**The problem**
Find the word "touches" in the material below and gather every line that contains it.

Provided entries Block Start

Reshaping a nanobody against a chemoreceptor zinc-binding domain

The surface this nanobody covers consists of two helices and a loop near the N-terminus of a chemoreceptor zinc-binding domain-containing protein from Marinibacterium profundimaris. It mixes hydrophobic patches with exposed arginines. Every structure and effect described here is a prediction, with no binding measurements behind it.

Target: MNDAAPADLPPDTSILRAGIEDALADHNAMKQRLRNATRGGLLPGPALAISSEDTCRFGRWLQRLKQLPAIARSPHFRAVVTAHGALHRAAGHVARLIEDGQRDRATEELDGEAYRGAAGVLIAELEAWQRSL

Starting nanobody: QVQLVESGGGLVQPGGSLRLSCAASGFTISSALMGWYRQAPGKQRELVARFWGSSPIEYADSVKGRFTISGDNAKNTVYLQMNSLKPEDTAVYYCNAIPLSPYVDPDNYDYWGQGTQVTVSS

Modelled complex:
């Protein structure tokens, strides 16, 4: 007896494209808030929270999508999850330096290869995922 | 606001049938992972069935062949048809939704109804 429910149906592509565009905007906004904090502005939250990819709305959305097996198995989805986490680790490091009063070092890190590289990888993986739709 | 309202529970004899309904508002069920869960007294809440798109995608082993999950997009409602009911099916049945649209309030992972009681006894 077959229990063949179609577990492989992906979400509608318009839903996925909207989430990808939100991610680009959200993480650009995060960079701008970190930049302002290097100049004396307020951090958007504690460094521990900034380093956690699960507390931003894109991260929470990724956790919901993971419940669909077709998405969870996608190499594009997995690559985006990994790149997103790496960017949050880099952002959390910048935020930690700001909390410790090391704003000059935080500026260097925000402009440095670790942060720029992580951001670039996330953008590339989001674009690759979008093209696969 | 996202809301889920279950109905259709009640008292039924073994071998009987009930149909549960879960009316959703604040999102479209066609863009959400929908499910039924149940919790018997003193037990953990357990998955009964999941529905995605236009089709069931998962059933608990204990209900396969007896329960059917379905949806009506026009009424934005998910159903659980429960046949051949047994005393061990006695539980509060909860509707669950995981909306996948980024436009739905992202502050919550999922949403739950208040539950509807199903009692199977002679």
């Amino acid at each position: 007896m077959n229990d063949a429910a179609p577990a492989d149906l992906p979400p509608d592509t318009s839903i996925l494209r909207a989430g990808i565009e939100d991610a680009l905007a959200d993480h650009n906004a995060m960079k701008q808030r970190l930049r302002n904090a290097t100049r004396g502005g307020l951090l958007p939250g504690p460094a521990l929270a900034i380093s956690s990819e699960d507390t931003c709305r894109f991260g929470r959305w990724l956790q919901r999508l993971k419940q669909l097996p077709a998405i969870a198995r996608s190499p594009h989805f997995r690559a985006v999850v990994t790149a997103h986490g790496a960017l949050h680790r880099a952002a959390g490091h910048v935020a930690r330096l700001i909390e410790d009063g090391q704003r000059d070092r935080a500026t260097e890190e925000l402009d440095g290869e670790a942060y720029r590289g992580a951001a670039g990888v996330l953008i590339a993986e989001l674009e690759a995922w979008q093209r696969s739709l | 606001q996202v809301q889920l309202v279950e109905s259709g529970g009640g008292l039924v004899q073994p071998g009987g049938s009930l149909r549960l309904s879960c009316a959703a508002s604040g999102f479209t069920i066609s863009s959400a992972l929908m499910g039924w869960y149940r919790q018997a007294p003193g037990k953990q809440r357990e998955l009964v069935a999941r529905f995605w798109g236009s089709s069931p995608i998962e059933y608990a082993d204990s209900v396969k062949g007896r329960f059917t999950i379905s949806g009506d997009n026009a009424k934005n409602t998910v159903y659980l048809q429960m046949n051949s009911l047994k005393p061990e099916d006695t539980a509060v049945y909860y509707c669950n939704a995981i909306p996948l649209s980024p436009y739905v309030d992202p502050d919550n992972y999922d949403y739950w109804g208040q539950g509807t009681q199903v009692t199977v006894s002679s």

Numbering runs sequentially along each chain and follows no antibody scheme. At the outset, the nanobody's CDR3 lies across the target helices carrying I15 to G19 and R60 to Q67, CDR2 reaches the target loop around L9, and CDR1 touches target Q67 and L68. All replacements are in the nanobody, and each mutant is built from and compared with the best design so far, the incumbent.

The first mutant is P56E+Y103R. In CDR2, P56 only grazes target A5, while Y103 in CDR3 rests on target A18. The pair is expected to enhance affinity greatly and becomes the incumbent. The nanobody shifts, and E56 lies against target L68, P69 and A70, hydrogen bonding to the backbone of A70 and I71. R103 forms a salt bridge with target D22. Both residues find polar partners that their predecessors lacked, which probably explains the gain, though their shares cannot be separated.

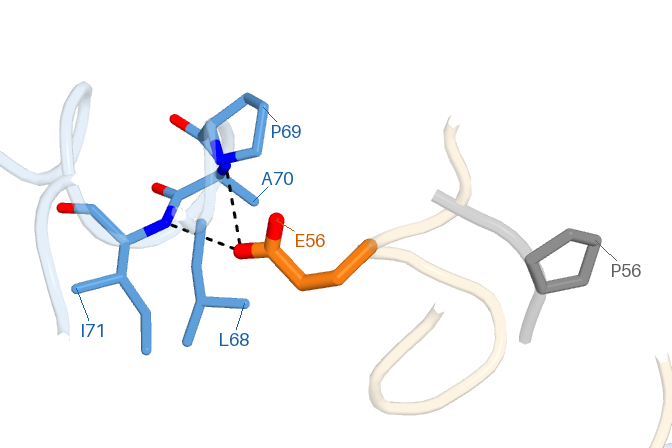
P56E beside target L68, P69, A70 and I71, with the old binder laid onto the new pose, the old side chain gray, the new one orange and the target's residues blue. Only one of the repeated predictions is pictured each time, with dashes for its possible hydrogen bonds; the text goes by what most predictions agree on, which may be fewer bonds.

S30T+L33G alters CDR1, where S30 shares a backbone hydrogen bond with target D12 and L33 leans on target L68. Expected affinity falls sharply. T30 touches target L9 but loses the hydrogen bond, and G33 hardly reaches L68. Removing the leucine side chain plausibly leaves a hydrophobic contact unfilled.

Provided entries Block End

**Answer box**
Numbering runs sequentially along each chain and follows no antibody scheme. At the outset, the nanobody's CDR3 lies across the target helices carrying I15 to G19 and R60 to Q67, CDR2 reaches the target loop around L9, and CDR1 touches target Q67 and L68. All replacements are in the nanobody, and each mutant is built from and compared with the best design so far, the incumbent.
S30T+L33G alters CDR1, where S30 shares a backbone hydrogen bond with target D12 and L33 leans on target L68. Expected affinity falls sharply. T30 touches target L9 but loses the hydrogen bond, and G33 hardly reaches L68. Removing the leucine side chain plausibly leaves a hydrophobic contact unfilled.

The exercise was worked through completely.